== Problem to work on ==
Check each line of the material below, and copy it if it holds the string "Amino".

== Task data ==

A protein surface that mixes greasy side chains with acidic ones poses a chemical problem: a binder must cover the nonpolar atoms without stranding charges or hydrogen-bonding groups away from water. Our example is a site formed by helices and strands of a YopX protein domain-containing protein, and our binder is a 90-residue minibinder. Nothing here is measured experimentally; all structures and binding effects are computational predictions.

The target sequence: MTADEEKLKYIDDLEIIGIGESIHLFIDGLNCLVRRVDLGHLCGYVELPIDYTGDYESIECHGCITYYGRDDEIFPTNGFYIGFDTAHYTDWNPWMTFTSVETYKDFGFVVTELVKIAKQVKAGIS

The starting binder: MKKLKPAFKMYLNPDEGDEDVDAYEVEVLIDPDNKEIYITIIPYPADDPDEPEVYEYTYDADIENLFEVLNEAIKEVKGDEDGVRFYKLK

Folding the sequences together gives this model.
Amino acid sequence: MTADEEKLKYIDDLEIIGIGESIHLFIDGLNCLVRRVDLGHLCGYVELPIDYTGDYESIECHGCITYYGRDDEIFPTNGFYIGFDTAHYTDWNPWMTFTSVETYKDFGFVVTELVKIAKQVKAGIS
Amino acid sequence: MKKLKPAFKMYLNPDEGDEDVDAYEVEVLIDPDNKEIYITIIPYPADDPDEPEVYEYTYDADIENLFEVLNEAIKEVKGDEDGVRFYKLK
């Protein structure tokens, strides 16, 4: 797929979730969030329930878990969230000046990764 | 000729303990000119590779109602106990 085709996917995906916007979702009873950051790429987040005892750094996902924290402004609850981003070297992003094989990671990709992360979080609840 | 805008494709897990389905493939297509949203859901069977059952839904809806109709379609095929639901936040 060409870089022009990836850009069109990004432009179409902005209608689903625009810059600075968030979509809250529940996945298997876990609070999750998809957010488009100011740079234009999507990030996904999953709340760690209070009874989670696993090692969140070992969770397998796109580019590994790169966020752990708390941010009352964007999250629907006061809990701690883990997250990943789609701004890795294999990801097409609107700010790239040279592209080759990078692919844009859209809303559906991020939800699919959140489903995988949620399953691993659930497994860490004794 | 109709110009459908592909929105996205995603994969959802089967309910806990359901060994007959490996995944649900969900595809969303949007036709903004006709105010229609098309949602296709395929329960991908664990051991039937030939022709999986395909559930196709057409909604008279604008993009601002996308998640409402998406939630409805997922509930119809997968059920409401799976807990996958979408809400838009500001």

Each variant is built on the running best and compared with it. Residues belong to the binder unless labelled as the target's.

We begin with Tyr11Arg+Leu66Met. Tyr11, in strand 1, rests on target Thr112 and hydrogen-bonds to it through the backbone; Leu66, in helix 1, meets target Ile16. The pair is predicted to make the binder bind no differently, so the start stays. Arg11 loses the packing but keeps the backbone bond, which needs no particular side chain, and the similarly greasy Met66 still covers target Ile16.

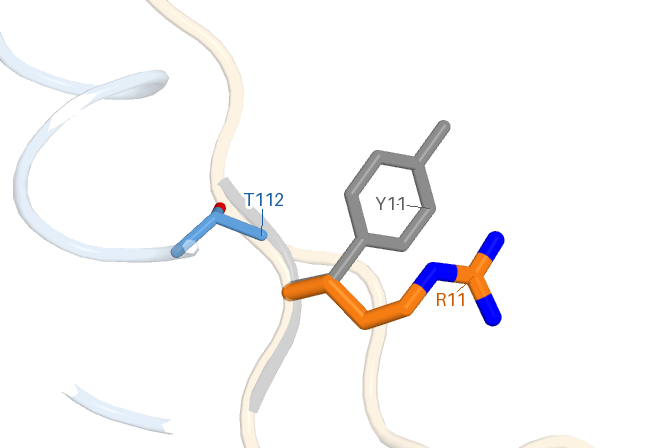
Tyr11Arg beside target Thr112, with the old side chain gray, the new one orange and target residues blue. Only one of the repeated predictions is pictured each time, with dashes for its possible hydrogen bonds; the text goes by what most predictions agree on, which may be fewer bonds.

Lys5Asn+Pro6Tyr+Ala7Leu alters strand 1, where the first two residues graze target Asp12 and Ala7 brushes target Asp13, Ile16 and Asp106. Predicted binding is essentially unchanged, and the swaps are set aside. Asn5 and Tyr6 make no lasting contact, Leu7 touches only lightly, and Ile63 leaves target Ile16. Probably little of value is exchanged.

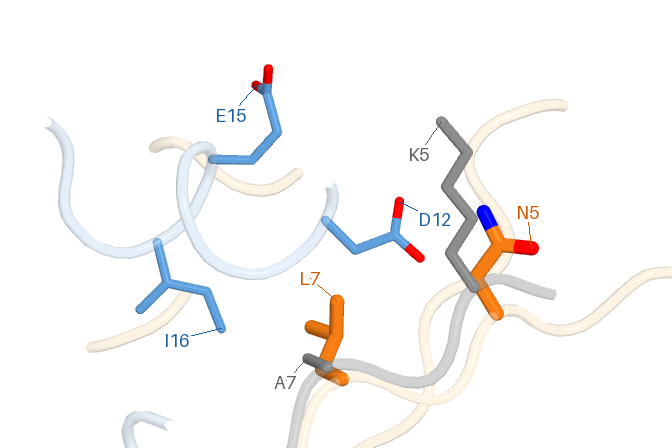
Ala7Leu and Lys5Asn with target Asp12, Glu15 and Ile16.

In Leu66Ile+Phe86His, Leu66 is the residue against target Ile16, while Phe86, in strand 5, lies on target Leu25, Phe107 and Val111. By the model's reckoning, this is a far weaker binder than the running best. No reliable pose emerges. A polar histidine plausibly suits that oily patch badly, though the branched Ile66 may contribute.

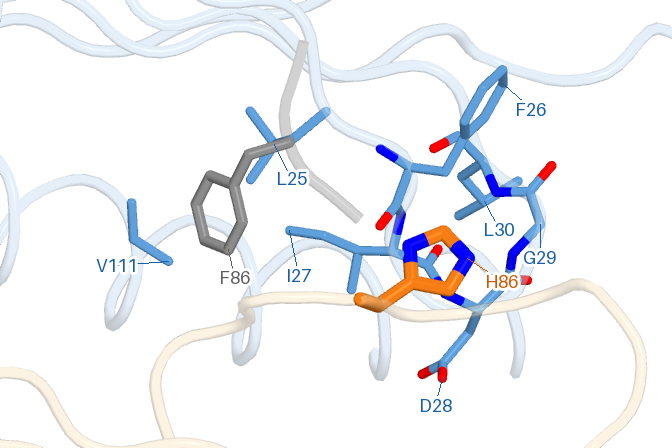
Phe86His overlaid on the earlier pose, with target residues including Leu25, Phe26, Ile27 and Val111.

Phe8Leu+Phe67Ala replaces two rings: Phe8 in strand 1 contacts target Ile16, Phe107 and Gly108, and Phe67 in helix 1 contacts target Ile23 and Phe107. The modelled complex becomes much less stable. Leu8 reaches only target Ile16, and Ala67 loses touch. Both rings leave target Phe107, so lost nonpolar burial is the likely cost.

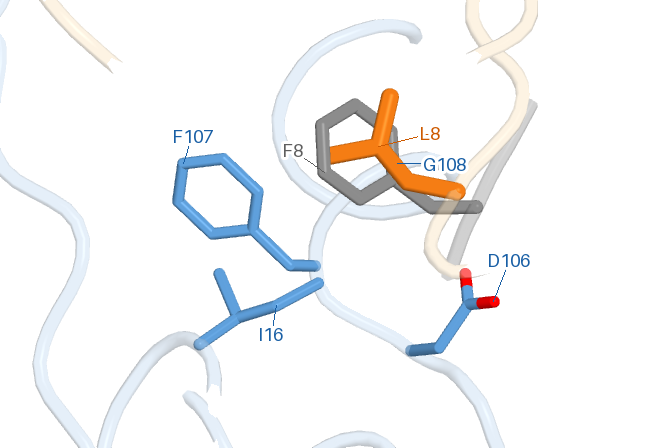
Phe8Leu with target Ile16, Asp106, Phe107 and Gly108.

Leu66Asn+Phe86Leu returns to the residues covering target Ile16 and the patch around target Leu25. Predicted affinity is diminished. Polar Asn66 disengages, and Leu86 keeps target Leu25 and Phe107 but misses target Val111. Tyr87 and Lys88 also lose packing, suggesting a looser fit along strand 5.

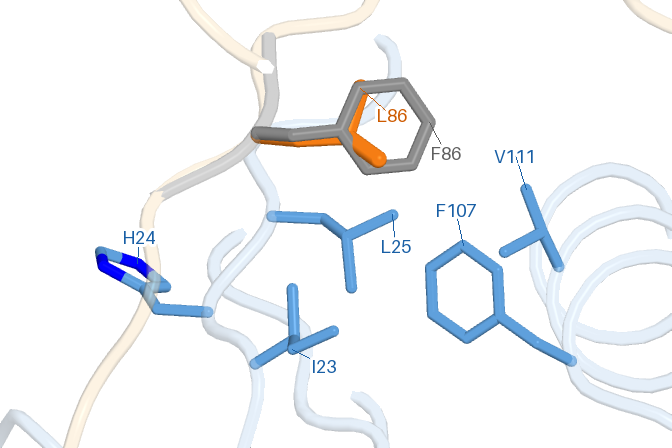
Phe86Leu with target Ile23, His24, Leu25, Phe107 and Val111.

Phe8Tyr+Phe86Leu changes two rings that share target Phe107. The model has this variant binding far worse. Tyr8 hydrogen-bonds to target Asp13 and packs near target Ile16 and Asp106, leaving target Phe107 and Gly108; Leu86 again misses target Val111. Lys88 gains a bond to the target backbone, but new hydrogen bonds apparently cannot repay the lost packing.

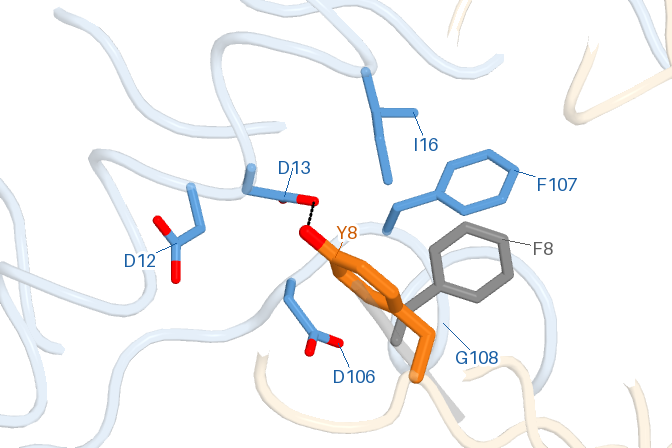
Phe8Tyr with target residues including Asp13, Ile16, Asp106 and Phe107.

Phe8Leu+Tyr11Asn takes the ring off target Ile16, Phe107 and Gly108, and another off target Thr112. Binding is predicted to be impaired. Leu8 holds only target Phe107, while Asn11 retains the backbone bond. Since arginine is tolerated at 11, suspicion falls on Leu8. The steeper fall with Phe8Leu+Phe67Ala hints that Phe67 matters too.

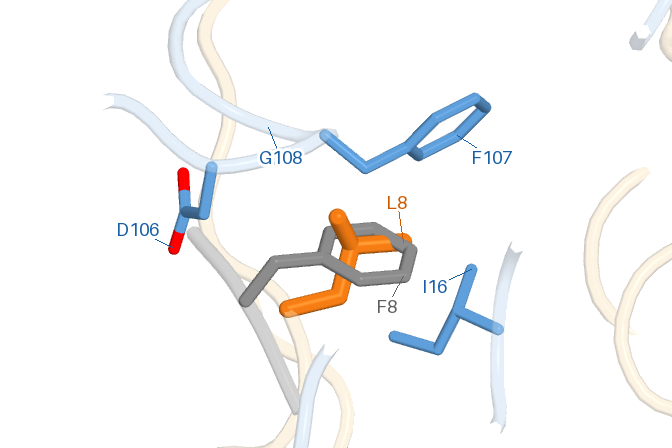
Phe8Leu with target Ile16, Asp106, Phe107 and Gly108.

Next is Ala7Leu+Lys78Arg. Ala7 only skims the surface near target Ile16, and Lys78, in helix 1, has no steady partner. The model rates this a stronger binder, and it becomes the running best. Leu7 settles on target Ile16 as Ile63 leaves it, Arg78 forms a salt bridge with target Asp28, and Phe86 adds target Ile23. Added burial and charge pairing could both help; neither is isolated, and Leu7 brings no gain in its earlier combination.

==

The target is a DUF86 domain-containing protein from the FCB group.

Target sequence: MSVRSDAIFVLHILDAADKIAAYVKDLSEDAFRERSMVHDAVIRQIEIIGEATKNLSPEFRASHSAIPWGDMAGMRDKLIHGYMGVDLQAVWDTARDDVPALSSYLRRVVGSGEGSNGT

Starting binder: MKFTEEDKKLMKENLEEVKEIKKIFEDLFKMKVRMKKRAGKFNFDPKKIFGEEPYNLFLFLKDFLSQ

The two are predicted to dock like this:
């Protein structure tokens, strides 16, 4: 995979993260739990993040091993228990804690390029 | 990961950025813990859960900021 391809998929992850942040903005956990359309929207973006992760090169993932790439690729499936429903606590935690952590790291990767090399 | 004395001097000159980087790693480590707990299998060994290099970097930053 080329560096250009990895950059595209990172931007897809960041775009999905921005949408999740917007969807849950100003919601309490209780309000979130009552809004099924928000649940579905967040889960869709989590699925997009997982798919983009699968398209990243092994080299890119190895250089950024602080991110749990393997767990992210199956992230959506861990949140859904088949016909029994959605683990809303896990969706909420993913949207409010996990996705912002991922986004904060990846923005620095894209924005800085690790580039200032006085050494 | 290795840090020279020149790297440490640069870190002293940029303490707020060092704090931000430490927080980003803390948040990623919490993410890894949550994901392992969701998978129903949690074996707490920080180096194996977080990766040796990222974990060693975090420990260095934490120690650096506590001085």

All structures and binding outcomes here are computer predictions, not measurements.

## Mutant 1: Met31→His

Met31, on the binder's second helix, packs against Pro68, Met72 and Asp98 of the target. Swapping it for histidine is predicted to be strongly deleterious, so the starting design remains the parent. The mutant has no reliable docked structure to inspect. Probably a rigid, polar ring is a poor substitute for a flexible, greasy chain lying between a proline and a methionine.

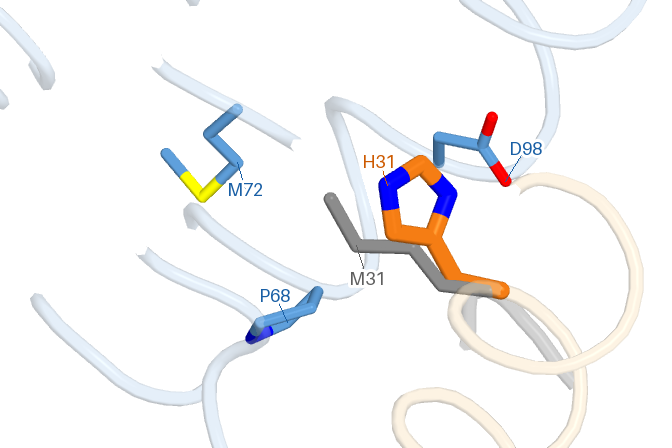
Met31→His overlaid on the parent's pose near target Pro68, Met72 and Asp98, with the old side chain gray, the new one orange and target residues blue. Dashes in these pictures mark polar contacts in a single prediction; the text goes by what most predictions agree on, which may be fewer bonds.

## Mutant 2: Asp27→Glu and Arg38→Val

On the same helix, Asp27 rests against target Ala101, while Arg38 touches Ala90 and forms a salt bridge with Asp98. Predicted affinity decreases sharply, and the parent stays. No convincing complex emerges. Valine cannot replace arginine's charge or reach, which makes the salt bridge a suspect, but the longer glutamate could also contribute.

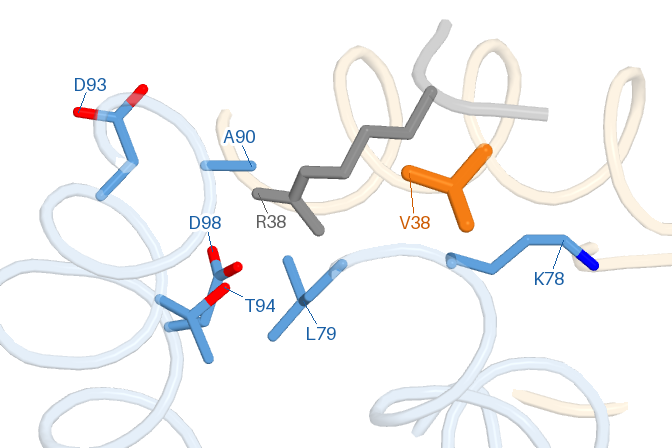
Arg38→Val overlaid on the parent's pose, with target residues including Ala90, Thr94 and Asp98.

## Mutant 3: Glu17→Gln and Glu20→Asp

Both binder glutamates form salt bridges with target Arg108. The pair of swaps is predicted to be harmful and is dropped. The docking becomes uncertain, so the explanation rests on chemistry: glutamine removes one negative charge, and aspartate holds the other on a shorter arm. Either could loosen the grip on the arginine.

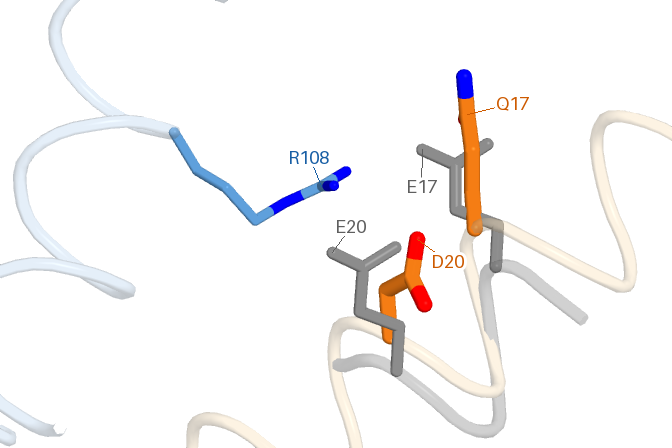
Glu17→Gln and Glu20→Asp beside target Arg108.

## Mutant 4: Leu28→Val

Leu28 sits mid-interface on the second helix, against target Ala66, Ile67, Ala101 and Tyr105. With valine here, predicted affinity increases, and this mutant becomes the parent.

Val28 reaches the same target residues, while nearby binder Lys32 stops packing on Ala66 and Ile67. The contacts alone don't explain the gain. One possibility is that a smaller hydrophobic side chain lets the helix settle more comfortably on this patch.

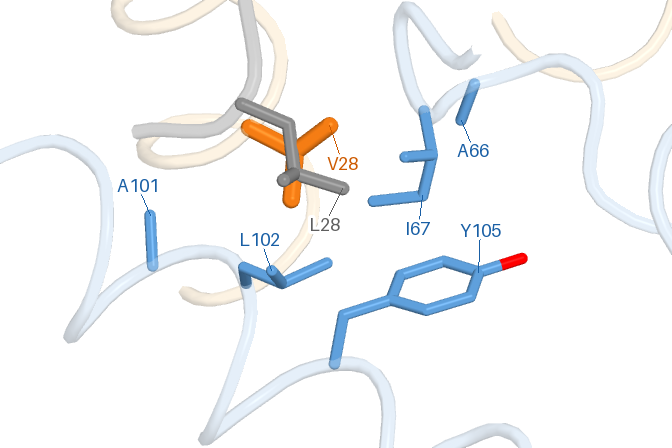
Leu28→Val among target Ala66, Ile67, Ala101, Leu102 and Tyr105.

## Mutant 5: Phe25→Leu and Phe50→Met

== Reply ==
Amino acid sequence: MTADEEKLKYIDDLEIIGIGESIHLFIDGLNCLVRRVDLGHLCGYVELPIDYTGDYESIECHGCITYYGRDDEIFPTNGFYIGFDTAHYTDWNPWMTFTSVETYKDFGFVVTELVKIAKQVKAGIS
Amino acid sequence: MKKLKPAFKMYLNPDEGDEDVDAYEVEVLIDPDNKEIYITIIPYPADDPDEPEVYEYTYDADIENLFEVLNEAIKEVKGDEDGVRFYKLK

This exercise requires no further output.